Start of Exercise materials

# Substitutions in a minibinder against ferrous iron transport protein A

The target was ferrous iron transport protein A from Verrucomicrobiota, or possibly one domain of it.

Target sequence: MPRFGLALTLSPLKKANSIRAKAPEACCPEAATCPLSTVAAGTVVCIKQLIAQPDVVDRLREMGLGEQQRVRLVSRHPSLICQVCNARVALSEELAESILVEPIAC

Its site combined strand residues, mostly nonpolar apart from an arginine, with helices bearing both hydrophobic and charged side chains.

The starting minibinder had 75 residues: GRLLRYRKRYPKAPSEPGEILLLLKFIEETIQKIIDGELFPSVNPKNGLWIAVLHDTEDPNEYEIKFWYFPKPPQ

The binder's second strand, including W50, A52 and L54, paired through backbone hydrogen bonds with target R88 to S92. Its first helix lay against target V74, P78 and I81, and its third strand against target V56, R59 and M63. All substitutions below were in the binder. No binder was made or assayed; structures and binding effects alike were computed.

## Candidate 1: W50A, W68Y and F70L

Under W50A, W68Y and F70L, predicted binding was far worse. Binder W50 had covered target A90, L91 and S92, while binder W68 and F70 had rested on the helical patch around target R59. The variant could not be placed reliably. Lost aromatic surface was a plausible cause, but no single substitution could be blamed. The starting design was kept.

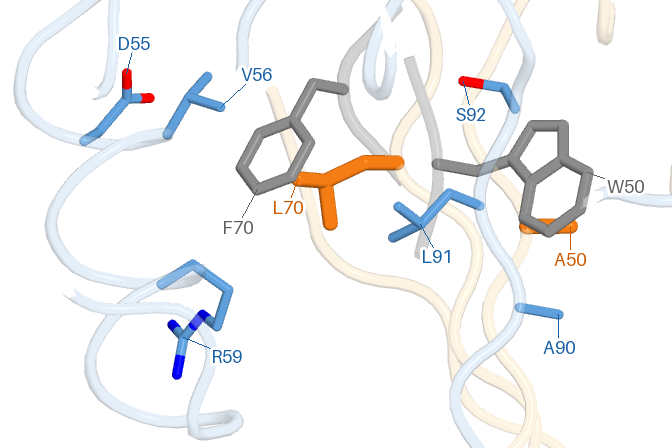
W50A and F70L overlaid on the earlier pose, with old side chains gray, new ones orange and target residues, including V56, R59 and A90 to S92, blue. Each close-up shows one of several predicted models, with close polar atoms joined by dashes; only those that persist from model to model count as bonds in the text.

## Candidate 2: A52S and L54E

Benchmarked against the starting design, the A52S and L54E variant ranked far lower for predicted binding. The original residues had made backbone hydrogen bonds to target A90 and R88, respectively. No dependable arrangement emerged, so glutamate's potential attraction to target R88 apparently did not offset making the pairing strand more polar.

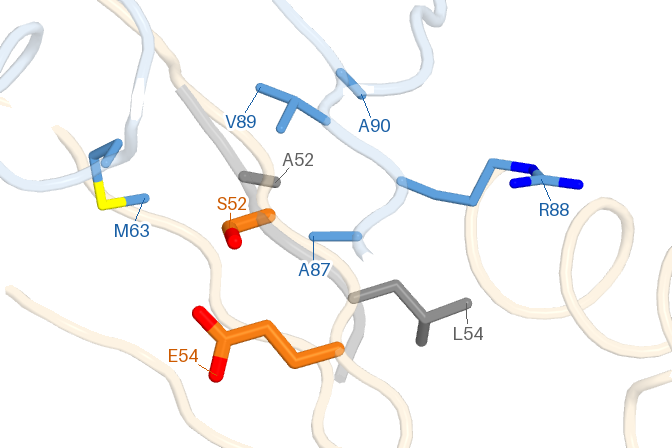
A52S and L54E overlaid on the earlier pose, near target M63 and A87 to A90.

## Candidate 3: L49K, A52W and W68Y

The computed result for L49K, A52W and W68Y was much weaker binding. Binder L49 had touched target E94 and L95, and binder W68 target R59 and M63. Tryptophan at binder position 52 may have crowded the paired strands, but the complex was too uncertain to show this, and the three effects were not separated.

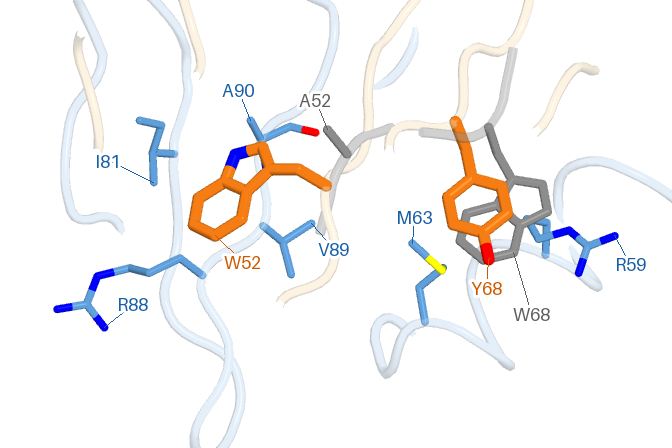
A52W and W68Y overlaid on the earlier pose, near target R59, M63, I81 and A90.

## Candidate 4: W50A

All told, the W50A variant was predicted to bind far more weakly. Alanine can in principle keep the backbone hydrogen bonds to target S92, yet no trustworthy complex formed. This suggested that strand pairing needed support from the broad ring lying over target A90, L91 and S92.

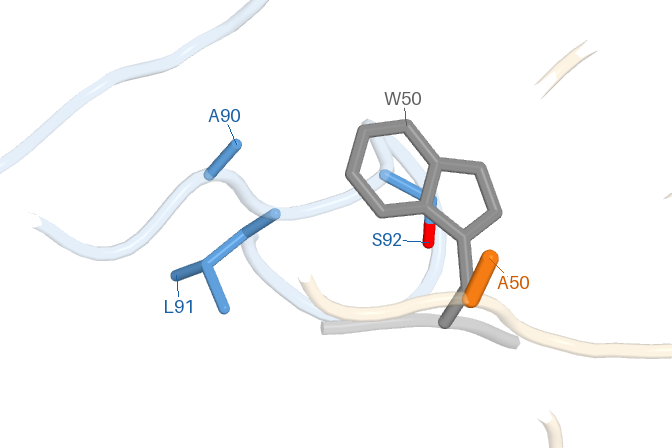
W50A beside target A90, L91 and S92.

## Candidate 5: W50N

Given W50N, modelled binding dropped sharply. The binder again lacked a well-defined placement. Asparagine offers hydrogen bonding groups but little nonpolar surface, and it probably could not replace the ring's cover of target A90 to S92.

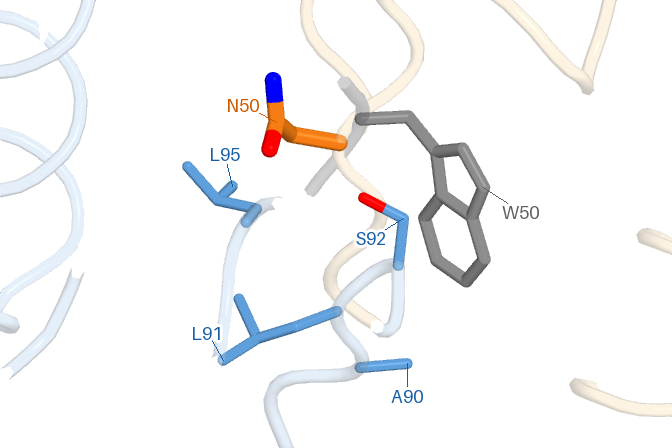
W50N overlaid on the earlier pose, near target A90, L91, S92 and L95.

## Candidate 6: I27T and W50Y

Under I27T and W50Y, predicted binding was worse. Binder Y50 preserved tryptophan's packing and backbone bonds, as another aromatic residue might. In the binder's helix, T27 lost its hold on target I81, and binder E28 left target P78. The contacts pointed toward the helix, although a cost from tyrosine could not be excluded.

End of Exercise materials

In the listing above, find the line containing "W50A beside target A90, L91 and S92." and the line containing "Given W50N, modelled", then quote both, plus every line between them, exactly as written.

W50A beside target A90, L91 and S92.

## Candidate 5: W50N

Given W50N, modelled binding dropped sharply. The binder again lacked a well-defined placement. Asparagine offers hydrogen bonding groups but little nonpolar surface, and it probably could not replace the ring's cover of target A90 to S92.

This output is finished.